* _THE TASK_:
Whenever a line below holds the word "Repeated", count it; then give the total and nothing else.

(Excerpts from a dataset)
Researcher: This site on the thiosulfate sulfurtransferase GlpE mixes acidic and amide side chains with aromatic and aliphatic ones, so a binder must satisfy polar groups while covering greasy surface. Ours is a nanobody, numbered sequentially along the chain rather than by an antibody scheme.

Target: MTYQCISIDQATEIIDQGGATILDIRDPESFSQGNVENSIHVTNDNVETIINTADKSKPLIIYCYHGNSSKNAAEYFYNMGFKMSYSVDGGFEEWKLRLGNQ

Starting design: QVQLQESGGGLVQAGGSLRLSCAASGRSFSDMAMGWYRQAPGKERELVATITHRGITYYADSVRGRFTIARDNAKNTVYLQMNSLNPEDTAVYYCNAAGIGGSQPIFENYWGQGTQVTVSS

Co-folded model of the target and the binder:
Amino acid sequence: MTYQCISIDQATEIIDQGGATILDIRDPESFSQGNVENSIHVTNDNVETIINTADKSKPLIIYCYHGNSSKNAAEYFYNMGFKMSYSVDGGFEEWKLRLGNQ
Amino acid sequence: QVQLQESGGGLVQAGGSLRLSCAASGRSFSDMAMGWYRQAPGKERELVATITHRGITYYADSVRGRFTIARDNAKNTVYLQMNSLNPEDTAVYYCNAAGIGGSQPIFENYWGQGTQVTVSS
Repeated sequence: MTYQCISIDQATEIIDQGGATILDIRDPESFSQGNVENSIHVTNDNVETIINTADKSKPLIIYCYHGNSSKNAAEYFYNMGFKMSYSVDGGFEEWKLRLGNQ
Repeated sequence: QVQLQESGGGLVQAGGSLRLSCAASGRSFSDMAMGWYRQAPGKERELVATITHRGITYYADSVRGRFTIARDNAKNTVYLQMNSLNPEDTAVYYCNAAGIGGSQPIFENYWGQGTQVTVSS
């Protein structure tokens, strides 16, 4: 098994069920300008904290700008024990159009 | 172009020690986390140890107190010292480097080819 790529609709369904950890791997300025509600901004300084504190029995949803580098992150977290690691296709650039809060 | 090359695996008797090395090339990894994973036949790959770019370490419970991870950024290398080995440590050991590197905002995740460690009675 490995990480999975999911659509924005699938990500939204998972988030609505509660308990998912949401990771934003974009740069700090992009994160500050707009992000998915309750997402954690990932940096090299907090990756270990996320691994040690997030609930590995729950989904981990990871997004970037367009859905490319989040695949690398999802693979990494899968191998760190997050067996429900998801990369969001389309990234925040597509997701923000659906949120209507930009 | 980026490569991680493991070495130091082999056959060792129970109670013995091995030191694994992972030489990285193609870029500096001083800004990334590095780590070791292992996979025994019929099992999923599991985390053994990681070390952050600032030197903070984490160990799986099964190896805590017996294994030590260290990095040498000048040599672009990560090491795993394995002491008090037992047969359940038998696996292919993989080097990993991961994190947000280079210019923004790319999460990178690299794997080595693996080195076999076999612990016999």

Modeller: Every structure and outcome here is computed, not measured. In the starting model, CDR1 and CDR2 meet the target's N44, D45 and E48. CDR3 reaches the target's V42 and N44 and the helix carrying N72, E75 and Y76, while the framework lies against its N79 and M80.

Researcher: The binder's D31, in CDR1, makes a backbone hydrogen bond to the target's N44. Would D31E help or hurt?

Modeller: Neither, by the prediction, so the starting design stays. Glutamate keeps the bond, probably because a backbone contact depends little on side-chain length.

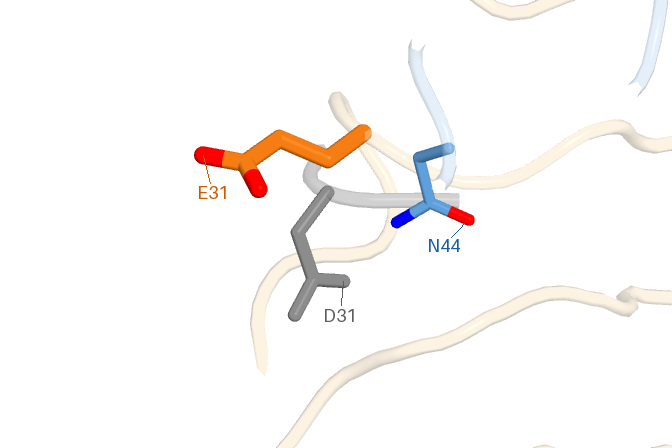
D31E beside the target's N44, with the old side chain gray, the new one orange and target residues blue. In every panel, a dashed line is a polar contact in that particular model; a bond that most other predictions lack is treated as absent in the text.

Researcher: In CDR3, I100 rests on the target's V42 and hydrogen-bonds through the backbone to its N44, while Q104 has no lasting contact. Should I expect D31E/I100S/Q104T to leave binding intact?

* _EXPECTED OUTPUT_:
2